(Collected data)
● ● ●

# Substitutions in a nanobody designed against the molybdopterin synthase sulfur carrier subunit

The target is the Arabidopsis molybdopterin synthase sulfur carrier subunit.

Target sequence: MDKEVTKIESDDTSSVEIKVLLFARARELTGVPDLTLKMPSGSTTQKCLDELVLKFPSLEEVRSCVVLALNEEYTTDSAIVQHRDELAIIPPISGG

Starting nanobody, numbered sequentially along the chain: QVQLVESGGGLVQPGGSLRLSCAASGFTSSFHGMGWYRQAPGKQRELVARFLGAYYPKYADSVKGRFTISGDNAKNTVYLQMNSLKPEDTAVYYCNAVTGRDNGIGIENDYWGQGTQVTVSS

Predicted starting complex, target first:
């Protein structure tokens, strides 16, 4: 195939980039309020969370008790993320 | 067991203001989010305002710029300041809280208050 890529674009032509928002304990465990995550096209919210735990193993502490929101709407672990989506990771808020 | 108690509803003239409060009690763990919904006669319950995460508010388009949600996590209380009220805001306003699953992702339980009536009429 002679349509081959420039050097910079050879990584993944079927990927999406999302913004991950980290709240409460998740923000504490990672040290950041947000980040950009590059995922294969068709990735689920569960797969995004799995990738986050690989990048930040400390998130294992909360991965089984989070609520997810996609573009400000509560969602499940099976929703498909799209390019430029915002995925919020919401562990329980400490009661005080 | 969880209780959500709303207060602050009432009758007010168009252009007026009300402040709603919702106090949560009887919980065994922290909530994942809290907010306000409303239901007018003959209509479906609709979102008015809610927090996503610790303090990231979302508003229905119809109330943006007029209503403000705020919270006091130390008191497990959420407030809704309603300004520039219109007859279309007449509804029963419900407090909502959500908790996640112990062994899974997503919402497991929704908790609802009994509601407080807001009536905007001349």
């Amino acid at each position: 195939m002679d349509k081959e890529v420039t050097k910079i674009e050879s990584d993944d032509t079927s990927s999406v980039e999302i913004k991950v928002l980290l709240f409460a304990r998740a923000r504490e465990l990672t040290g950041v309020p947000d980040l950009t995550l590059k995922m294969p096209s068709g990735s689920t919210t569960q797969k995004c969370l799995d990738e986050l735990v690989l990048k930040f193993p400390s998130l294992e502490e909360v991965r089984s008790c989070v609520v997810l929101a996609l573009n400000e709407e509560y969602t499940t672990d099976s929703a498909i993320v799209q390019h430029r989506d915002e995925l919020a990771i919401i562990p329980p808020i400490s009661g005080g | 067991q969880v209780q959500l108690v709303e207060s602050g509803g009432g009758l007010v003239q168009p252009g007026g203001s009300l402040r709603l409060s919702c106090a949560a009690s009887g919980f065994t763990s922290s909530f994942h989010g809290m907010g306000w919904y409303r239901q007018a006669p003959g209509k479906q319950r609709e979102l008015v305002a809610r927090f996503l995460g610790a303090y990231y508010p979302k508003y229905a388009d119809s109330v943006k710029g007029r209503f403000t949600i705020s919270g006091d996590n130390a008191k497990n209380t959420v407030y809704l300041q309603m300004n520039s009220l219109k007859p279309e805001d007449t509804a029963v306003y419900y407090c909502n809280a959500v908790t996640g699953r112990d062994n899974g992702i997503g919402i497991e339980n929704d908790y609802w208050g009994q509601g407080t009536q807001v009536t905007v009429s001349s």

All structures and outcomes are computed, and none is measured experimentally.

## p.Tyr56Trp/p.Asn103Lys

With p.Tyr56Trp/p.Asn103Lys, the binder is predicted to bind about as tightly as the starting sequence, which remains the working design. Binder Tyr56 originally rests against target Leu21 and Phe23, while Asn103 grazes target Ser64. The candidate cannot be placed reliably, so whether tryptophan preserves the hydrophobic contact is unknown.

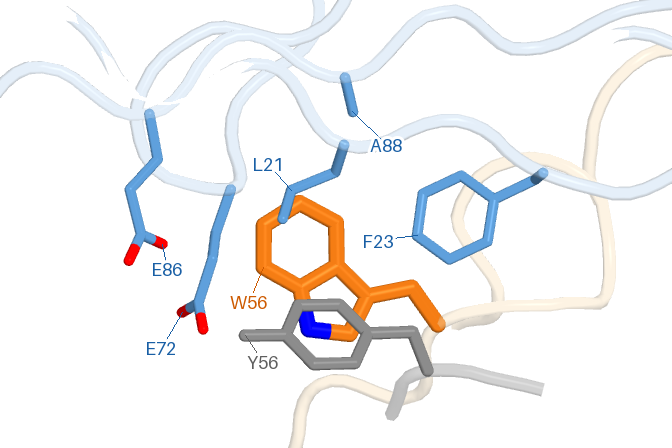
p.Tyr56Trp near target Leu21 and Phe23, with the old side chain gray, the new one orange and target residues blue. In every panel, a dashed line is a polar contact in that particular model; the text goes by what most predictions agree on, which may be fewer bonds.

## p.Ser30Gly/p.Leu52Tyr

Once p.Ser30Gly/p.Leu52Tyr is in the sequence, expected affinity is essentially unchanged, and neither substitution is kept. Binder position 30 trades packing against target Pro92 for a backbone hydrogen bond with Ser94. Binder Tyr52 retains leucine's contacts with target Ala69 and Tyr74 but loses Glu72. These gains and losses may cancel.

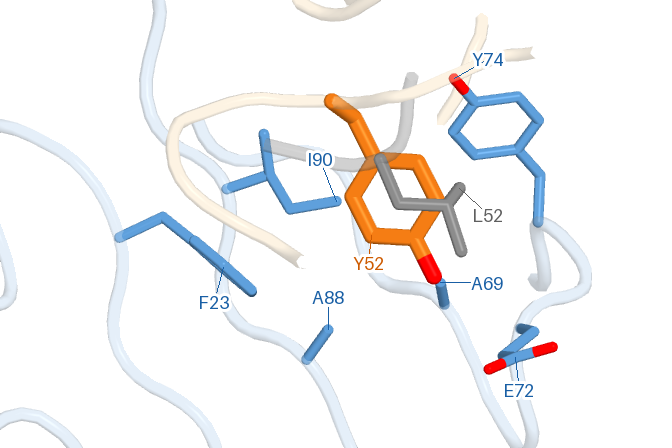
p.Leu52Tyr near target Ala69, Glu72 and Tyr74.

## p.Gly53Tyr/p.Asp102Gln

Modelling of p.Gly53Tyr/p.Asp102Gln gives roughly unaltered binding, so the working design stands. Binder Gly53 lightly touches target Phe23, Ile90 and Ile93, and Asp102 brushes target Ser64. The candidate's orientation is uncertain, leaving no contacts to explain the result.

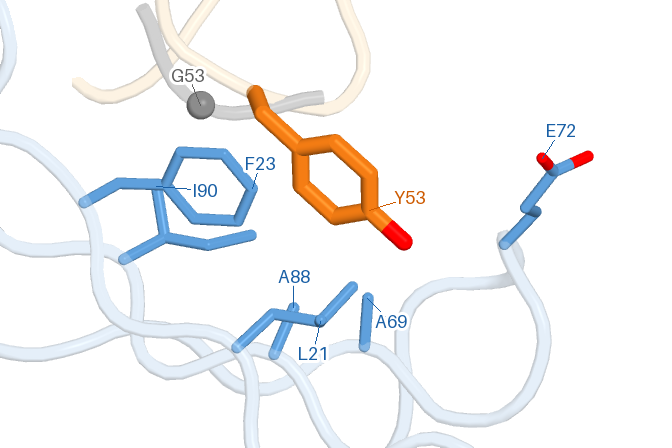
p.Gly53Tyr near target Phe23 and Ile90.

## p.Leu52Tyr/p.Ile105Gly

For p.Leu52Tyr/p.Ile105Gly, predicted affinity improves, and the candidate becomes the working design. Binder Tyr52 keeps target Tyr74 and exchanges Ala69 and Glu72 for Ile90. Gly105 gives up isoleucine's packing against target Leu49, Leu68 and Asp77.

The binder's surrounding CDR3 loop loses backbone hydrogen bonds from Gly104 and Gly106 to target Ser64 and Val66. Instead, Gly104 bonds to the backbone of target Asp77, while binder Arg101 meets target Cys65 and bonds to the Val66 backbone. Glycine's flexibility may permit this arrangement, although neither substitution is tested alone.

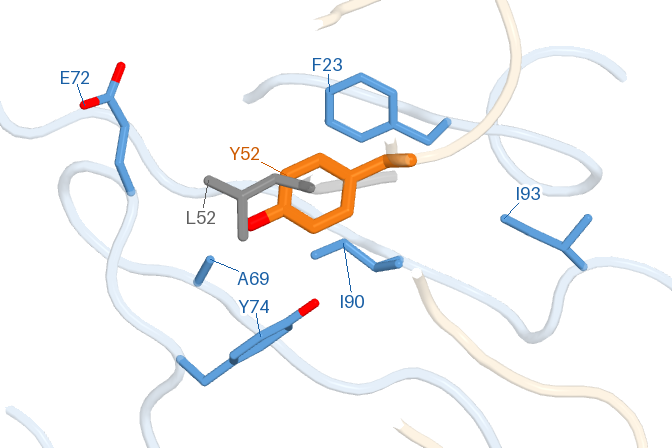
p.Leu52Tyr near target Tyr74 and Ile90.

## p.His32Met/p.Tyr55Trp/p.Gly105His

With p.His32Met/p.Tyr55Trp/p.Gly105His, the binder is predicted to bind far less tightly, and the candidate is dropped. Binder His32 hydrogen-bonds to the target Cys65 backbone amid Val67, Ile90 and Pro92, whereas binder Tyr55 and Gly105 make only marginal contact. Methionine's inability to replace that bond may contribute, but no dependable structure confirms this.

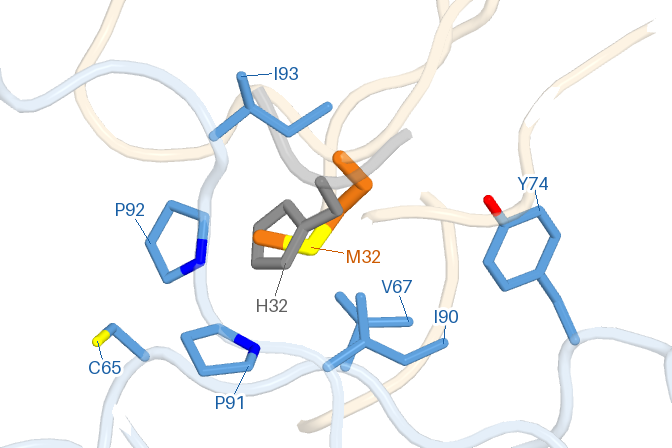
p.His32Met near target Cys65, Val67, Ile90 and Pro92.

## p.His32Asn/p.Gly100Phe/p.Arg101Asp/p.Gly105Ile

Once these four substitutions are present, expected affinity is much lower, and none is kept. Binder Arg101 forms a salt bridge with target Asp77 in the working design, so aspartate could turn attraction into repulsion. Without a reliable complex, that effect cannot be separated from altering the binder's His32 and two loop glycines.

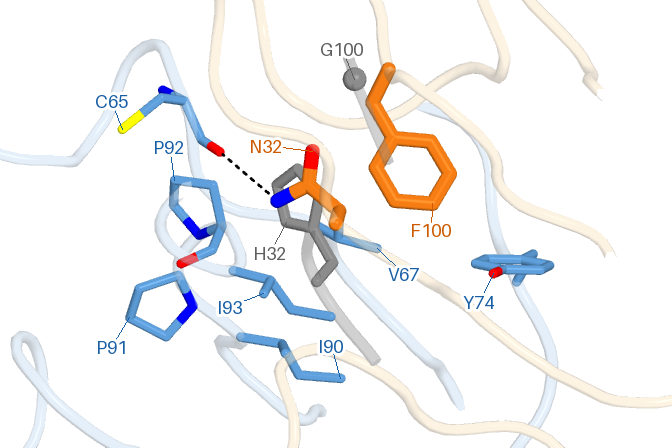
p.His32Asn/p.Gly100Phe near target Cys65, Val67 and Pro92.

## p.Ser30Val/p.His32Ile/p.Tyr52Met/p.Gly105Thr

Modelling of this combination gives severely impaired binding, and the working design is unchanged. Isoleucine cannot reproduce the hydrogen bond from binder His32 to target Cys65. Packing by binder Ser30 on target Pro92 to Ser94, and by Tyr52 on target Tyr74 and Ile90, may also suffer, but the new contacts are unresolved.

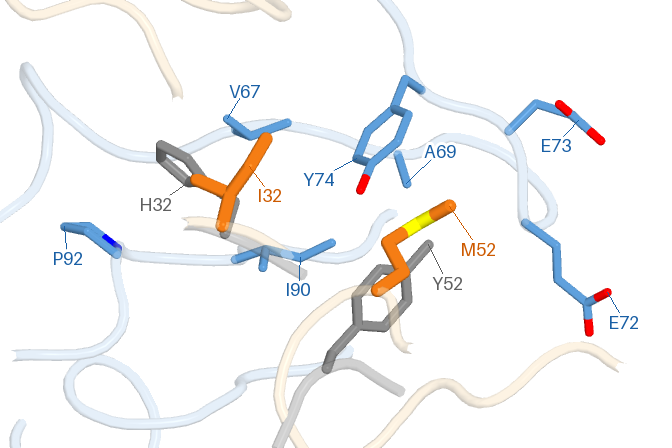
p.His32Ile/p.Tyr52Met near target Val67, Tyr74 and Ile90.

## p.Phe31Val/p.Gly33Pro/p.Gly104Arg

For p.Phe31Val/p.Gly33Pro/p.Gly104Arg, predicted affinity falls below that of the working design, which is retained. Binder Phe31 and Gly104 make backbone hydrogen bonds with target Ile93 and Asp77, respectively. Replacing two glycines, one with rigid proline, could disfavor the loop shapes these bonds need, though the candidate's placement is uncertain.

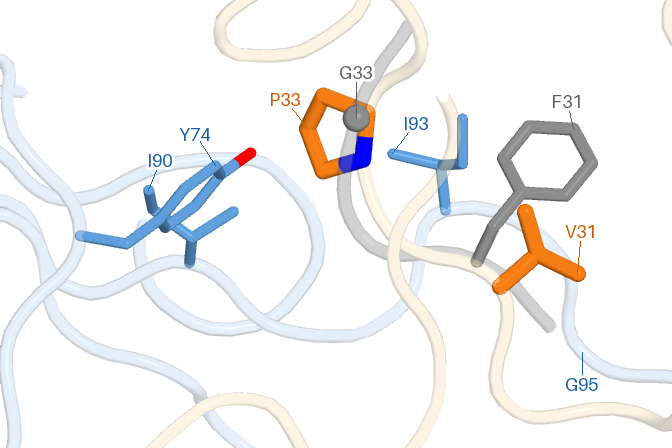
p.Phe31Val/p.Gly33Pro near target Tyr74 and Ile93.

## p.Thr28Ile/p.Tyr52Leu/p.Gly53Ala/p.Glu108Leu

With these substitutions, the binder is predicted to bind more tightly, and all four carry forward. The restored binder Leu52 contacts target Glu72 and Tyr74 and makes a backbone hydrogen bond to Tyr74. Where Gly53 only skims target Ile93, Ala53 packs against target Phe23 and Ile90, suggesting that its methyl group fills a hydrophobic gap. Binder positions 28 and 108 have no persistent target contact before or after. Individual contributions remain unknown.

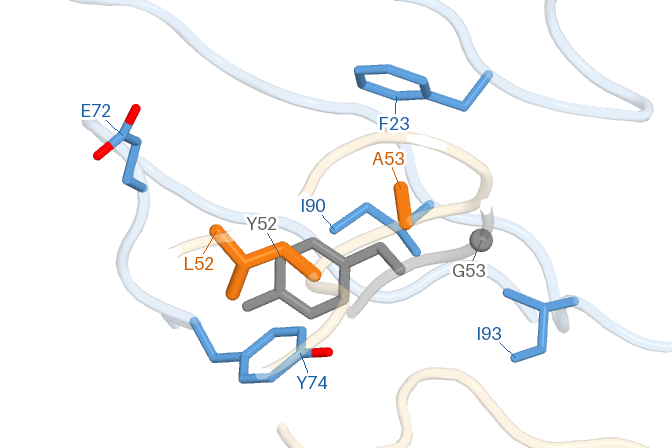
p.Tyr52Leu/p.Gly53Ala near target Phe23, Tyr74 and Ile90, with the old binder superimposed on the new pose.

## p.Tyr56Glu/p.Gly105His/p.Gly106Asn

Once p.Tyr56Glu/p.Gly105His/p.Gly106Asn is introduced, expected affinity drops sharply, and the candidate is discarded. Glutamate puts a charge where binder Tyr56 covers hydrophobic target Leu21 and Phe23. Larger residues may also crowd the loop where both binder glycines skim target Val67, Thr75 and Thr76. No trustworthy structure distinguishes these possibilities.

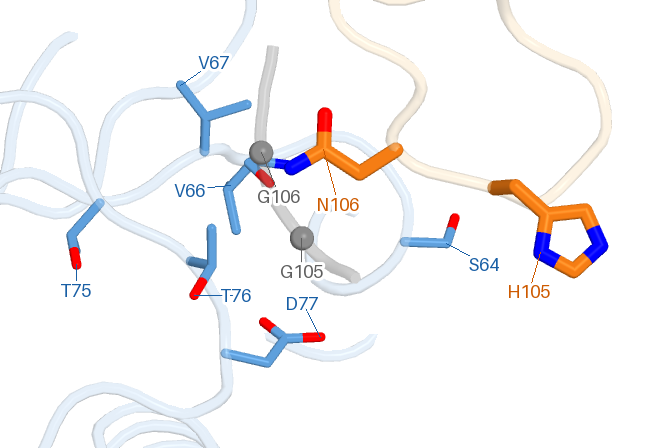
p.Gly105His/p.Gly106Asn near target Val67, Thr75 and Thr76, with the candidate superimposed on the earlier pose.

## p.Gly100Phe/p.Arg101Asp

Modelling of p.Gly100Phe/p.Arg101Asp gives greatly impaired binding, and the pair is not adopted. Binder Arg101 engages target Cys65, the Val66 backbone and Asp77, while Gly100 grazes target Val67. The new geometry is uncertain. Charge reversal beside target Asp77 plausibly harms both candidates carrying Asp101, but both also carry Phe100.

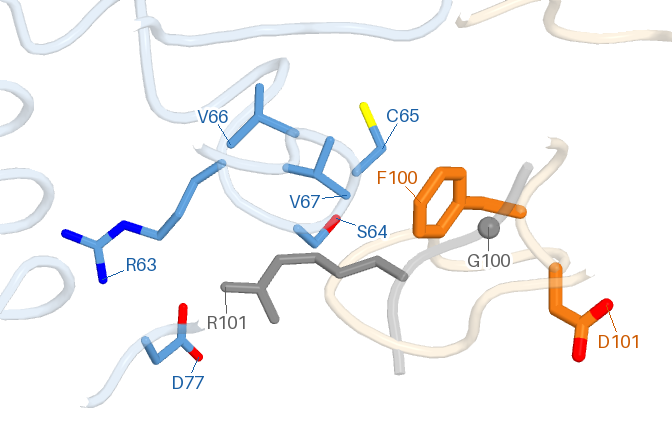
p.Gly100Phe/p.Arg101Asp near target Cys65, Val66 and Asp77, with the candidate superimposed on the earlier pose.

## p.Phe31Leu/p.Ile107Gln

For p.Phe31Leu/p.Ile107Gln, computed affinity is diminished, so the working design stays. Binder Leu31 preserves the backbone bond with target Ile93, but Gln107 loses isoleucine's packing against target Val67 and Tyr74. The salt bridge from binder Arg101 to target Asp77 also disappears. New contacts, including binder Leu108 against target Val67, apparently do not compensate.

● ● ●

* **Your objective**: Excluding the pictures, write out exactly the lines from the line that contains "## p.Gly100Phe/p.Arg101Asp" through the end of the records.

* **Output of the exercise**:
## p.Gly100Phe/p.Arg101Asp

Modelling of p.Gly100Phe/p.Arg101Asp gives greatly impaired binding, and the pair is not adopted. Binder Arg101 engages target Cys65, the Val66 backbone and Asp77, while Gly100 grazes target Val67. The new geometry is uncertain. Charge reversal beside target Asp77 plausibly harms both candidates carrying Asp101, but both also carry Phe100.

p.Gly100Phe/p.Arg101Asp near target Cys65, Val66 and Asp77, with the candidate superimposed on the earlier pose.

## p.Phe31Leu/p.Ile107Gln

For p.Phe31Leu/p.Ile107Gln, computed affinity is diminished, so the working design stays. Binder Leu31 preserves the backbone bond with target Ile93, but Gln107 loses isoleucine's packing against target Val67 and Tyr74. The salt bridge from binder Arg101 to target Asp77 also disappears. New contacts, including binder Leu108 against target Val67, apparently do not compensate.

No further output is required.